I have a vast supply of medical and first aid items from the years of dialysis that I intend to donate or barter should the occasion arise. I also have skills in herbal remedies. My skill set as a caregiver insures my worth in a group. What skill sets do you have that may help you survive in such a scenario? If you haven’t thought about what you’d need to do in this type of situation, or might end up being the one to care for a chronically ill person, it would be of great benefit to take a CPR and First Aid class, or invest in an EMT used textbook. Learn as much as you can about the condition your loved one has, so you are better equipped to handle it. Read about hospice, and yes, read about dying. Elizabeth Kubler-Ross wrote a wonderful book titled On Death and Dying. I suggest it to anyone caring for the chronically ill. Having some foundation to act on will make the journey you and your loved one face together less of a surprise. Ask your health provider about your condition, in the instance of a disaster much like Hurricane Sandy, what will happen. What is the worst case scenario? What kind of symptoms can I expect as my condition worsens? What can I discuss with my spouse or family to make it easier to care for me? Of course, you will be reassured that nothing like that will happen, but at the risk of sounding like a tin foil hat-wearing Doomsday Prepper, a few innocent questions soon after an extremely damaging natural disaster would not seem that out of place.

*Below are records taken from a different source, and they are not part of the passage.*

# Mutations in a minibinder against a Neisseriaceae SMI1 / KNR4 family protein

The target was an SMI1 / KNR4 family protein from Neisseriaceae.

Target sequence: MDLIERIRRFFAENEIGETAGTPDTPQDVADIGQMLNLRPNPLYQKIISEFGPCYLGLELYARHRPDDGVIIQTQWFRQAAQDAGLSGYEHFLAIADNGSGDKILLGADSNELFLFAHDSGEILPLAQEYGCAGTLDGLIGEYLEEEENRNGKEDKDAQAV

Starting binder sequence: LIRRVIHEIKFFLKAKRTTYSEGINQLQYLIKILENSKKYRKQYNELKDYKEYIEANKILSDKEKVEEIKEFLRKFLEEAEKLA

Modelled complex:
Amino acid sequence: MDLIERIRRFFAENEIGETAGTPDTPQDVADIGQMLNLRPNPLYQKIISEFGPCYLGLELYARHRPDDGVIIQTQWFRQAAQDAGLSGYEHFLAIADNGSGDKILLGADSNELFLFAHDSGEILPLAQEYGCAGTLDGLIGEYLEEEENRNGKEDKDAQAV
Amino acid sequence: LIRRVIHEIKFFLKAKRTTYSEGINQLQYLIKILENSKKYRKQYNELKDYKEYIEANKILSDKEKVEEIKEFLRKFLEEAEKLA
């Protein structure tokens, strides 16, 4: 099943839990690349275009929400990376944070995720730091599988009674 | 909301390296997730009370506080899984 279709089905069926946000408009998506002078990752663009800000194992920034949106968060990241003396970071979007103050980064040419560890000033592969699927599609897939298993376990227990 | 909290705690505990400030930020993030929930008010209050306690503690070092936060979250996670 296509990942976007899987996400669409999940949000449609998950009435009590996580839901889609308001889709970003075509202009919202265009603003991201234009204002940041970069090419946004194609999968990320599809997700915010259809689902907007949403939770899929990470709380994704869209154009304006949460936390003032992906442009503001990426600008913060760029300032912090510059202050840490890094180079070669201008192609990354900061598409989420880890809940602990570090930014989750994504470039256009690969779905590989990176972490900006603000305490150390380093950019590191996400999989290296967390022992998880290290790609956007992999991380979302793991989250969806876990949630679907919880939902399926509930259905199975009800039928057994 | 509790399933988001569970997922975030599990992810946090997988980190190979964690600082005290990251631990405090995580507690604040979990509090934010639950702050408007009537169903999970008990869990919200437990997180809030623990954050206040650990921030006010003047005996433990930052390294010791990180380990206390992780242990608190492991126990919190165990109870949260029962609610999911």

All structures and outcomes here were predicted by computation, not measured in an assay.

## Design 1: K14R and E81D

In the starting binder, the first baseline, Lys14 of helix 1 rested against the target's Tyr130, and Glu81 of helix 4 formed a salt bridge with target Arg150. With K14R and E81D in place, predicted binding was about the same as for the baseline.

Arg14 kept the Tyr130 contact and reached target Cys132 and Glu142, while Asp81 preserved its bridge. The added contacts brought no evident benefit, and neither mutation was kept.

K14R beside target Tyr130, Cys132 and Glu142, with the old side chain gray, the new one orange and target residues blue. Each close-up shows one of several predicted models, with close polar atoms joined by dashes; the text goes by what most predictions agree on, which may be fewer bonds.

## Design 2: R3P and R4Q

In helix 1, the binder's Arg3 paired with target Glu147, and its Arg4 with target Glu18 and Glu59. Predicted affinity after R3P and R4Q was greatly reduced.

I cannot place enough emphasis on having a positive mental outlook in the face of illness. In a SHTF world things will look bleak, and you might not want to go on. As a chronically ill person, you might not want to be a burden. You might even think about taking your own life in this type of situation, fearful of succumbing to your condition. This is a time to talk to your family or spouse, or group. Everyone deserves to enter and depart this world with dignity. It is up to the individual, family, spouse and the faith they hold to sustain them in survival. I have no doubt that somewhere there will be drugs that can be bartered or stockpiled that in a large enough dose could end a loved one’s suffering. Although I don’t condone that as a solution, I know that that could and would happen possibly on a larger scale than would be spoken about. I don’t think anyone who has not experienced a loved one’s death can truly say what they would do. It is a deep and personal choice that must be made with compassion, communication and love. It is our duty as families, spouses, communities to make sure that the chronically ill in our homes and neighborhoods are cared for to the best of our abilities, and offered safe and comfortable departures when they pass.